#### [EXERCISE DESCRIPTION]
Return a copy of every line in the data below that contains "domain".

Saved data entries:
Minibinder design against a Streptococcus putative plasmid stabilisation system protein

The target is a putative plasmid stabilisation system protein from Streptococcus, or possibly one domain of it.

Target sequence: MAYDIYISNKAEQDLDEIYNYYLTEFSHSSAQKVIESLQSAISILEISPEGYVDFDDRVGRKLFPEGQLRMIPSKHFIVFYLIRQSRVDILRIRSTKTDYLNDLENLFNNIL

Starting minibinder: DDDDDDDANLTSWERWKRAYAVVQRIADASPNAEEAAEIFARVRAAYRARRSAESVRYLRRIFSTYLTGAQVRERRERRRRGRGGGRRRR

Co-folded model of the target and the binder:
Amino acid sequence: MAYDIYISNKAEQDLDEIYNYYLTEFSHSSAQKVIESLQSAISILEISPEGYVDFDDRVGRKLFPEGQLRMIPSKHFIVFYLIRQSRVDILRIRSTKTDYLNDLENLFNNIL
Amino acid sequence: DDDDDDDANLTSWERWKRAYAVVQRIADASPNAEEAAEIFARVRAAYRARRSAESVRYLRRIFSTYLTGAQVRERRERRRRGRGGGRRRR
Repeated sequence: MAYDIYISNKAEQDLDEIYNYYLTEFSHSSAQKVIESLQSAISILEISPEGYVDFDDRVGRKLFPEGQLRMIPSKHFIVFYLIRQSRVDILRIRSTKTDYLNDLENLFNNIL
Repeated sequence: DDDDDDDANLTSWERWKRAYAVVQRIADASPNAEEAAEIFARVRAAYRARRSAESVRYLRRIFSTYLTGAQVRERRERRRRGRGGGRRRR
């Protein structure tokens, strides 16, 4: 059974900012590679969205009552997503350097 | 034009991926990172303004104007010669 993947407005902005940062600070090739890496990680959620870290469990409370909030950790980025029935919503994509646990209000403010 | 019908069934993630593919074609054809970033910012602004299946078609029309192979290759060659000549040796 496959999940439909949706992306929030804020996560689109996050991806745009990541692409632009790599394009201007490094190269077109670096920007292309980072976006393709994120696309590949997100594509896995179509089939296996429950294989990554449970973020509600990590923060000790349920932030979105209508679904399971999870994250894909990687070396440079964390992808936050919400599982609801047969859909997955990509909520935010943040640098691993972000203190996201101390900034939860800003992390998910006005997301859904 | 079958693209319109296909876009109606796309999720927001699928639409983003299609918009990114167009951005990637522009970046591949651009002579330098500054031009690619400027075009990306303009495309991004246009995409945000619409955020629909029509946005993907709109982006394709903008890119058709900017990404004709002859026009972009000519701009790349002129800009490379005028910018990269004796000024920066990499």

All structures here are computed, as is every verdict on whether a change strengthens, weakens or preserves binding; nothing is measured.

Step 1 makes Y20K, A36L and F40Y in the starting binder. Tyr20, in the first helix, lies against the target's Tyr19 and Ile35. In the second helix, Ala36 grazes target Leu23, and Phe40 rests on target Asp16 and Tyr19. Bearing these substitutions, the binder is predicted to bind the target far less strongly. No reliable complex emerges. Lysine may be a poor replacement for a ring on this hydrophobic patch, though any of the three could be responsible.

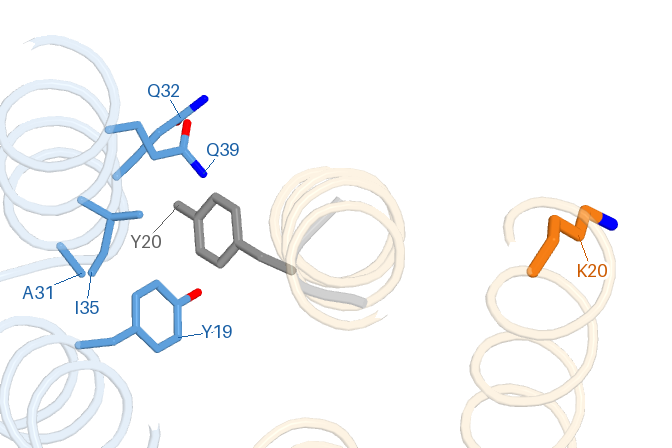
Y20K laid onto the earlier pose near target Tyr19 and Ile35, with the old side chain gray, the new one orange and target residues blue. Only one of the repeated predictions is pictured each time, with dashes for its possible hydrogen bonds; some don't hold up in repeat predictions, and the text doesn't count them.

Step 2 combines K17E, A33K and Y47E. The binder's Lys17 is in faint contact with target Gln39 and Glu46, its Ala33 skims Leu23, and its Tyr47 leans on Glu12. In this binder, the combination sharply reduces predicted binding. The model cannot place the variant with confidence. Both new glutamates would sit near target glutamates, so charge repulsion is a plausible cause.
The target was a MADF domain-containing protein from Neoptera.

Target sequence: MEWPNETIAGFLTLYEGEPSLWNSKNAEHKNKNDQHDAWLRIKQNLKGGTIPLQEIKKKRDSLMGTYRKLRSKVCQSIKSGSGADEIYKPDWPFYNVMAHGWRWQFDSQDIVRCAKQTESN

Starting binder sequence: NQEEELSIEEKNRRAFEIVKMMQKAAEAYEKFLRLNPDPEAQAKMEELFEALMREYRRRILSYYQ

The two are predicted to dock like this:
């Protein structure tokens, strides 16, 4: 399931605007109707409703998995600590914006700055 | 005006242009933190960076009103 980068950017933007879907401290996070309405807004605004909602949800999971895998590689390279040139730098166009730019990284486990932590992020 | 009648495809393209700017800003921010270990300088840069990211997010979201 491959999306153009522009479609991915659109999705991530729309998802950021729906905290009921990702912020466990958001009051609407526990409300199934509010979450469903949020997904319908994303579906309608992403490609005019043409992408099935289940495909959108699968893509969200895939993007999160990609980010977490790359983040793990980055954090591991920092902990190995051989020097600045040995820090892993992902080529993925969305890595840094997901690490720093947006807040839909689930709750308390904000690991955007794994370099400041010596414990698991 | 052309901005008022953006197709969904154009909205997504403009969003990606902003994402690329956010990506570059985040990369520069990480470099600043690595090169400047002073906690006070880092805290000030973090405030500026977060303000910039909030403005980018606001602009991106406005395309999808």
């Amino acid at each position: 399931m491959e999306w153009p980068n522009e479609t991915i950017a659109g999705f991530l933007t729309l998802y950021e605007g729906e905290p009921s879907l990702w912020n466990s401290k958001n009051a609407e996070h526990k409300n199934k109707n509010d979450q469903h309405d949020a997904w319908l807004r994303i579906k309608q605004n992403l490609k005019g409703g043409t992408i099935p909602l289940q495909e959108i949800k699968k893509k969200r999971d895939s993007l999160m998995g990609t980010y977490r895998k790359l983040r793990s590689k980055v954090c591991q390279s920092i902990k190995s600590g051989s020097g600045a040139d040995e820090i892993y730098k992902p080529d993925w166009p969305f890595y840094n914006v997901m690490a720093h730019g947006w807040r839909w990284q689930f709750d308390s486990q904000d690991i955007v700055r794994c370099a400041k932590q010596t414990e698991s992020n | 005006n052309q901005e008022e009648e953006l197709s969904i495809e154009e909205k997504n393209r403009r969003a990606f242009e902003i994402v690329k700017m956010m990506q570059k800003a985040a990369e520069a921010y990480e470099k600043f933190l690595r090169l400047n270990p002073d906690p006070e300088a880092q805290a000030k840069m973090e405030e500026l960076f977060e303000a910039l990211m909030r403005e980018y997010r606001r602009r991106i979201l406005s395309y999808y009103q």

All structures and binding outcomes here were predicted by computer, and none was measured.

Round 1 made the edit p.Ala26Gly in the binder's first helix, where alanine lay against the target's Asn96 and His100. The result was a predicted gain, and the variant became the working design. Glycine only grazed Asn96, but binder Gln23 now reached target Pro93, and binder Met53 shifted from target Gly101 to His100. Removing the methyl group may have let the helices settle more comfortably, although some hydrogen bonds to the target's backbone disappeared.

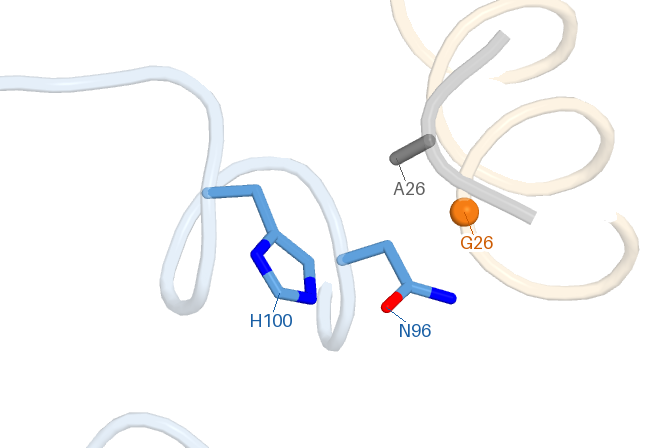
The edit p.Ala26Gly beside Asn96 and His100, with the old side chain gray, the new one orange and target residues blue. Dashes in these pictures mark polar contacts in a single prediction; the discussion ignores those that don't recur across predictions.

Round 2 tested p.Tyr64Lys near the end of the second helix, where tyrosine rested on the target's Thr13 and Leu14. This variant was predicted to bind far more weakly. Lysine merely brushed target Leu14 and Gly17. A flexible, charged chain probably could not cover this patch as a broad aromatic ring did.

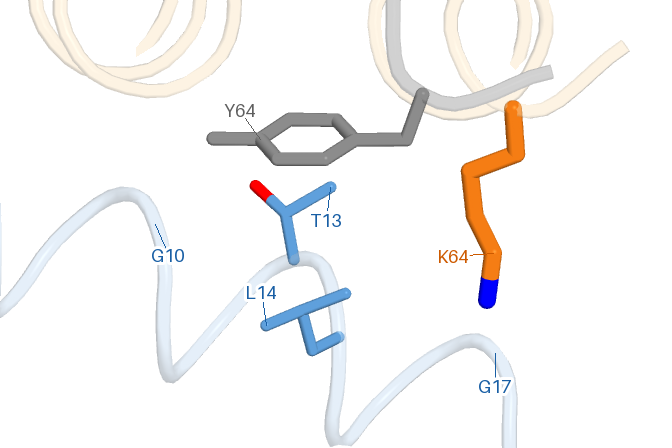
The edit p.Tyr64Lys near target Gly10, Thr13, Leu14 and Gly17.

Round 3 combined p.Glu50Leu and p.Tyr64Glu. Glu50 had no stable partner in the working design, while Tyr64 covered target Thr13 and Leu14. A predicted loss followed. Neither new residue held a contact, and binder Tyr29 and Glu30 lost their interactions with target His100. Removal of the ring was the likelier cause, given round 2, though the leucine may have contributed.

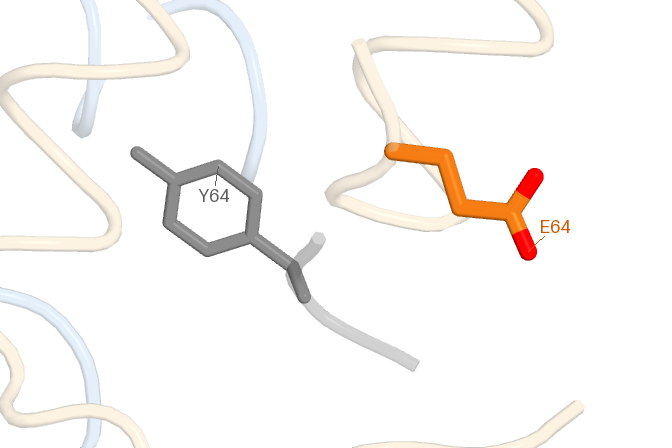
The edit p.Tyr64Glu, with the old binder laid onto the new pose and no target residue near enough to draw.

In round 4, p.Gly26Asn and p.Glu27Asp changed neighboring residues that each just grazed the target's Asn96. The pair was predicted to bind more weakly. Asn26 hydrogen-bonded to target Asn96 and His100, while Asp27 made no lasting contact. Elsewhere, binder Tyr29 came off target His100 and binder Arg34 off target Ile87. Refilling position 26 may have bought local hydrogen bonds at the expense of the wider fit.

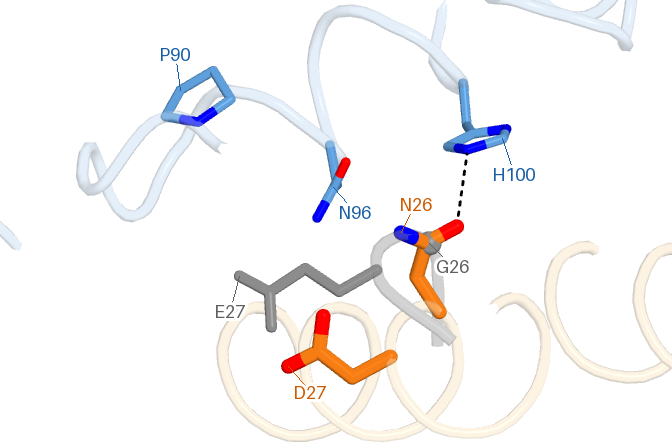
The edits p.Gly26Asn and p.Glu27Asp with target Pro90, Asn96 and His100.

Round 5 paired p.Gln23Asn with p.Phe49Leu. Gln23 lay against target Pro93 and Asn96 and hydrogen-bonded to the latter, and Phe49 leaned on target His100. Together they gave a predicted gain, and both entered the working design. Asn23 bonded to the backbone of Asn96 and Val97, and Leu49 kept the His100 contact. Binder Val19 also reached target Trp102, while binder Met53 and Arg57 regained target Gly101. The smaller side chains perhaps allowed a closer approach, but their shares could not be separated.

#### [RESULT OF THIS TASK]
The target is a putative plasmid stabilisation system protein from Streptococcus, or possibly one domain of it.
The target was a MADF domain-containing protein from Neoptera.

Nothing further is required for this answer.